The genes included in the Oncomine Pan-Cancer Cell-Free Assay were selected based on curation of available peer-reviewed literature, clinical trial information, and NCCN guidelines. There are a wide range of gene alterations that impact therapy across selection indications, and molecular testing for these targets is important for both selection of appropriate targeted therapies and avoidance of therapies that are unlikely to provide clinical benefit. Thus, management of advanced solid tumors is becoming increasingly reliant on molecular testing of multiple genes from a single sample.
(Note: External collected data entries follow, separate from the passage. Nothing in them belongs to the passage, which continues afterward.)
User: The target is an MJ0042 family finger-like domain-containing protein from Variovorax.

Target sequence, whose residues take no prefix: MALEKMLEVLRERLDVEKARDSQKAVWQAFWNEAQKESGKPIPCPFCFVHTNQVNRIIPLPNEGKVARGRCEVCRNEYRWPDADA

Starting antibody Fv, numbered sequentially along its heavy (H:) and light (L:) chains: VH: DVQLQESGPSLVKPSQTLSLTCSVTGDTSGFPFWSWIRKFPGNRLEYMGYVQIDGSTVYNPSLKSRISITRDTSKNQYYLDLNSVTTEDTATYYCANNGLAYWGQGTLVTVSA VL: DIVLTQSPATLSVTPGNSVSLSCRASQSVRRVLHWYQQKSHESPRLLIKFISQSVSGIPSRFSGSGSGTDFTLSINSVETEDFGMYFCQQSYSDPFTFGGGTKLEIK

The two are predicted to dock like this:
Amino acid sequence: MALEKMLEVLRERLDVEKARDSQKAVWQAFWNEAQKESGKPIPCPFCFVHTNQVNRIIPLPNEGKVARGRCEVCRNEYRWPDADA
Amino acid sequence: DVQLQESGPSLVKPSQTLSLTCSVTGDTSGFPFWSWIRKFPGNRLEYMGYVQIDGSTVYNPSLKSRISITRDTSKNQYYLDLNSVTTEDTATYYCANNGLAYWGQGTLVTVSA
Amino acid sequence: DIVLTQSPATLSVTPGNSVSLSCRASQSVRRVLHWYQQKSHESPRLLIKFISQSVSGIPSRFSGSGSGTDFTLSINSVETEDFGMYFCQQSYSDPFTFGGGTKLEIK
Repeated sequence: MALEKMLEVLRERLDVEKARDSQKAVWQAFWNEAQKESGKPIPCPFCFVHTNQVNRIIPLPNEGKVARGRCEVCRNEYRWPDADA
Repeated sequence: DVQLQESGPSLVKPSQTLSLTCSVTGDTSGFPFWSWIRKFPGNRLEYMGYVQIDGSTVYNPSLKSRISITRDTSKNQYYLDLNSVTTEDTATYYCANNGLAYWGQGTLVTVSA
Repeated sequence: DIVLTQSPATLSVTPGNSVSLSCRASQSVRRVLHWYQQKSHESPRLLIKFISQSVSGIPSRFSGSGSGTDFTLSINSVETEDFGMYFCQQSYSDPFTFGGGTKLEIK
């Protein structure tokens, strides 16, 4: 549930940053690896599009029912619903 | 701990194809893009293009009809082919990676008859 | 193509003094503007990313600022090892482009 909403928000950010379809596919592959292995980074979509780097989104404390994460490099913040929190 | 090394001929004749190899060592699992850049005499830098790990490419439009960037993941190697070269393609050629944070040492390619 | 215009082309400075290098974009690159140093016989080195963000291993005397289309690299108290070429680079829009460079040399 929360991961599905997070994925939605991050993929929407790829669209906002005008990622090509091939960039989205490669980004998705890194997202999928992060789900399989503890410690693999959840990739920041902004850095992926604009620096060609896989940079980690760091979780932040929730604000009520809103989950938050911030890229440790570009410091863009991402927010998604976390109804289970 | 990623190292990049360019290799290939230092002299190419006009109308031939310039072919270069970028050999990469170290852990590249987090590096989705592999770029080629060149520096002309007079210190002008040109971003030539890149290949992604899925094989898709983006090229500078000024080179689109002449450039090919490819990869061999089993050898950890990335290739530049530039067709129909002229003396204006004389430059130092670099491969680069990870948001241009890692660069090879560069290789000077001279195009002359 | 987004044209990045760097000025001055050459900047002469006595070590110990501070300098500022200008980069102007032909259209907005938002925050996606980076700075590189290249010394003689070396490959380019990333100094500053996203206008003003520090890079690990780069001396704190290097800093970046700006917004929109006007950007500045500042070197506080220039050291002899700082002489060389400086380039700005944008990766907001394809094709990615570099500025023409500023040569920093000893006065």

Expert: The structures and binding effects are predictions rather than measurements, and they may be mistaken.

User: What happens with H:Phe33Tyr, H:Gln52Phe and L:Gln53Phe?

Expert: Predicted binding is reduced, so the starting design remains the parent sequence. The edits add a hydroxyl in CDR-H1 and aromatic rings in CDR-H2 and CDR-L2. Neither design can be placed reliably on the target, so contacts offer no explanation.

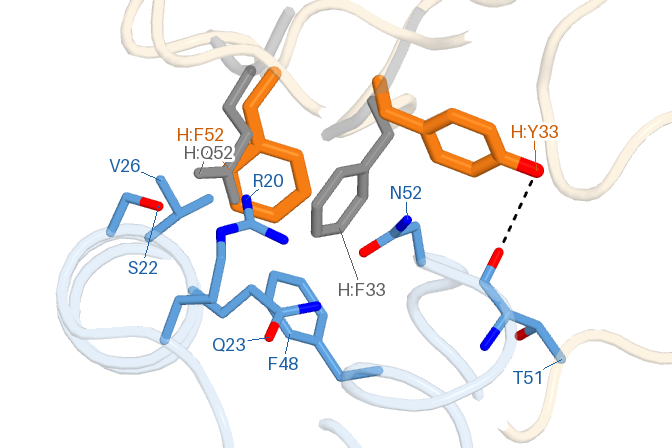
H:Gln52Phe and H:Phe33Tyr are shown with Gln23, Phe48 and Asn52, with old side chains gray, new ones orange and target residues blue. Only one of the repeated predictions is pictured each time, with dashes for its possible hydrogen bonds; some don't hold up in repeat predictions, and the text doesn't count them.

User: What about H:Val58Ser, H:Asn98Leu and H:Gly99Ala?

For example, the Oncomine Pan-Cancer Cell-Free Assay includes coverage of NCCN and European Society for Medical Oncology (ESMO guidelines–recommended genes for NSCLC—EGFR (including both EGFRTKI–sensitizing and acquired resistance mutations), ALK fusions, ROS1 fusions, and BRAF mutations. In addition, the assay enables highly sensitive detection of acquired resistance mechanisms to targeted therapies in NSCLC such as EGFR T790M mutations, kinase domain mutations in ALK, MET amplification and ERBB2 amplification.
Here we describe an analytical validation approach to assess the performance characteristics of the Oncomine Pan-Cancer Cell-Free Assay using both commercially available pre-characterized cell-free reference materials as well as clinical plasma samples from three solid tumor indications procured from a commercial biorepository.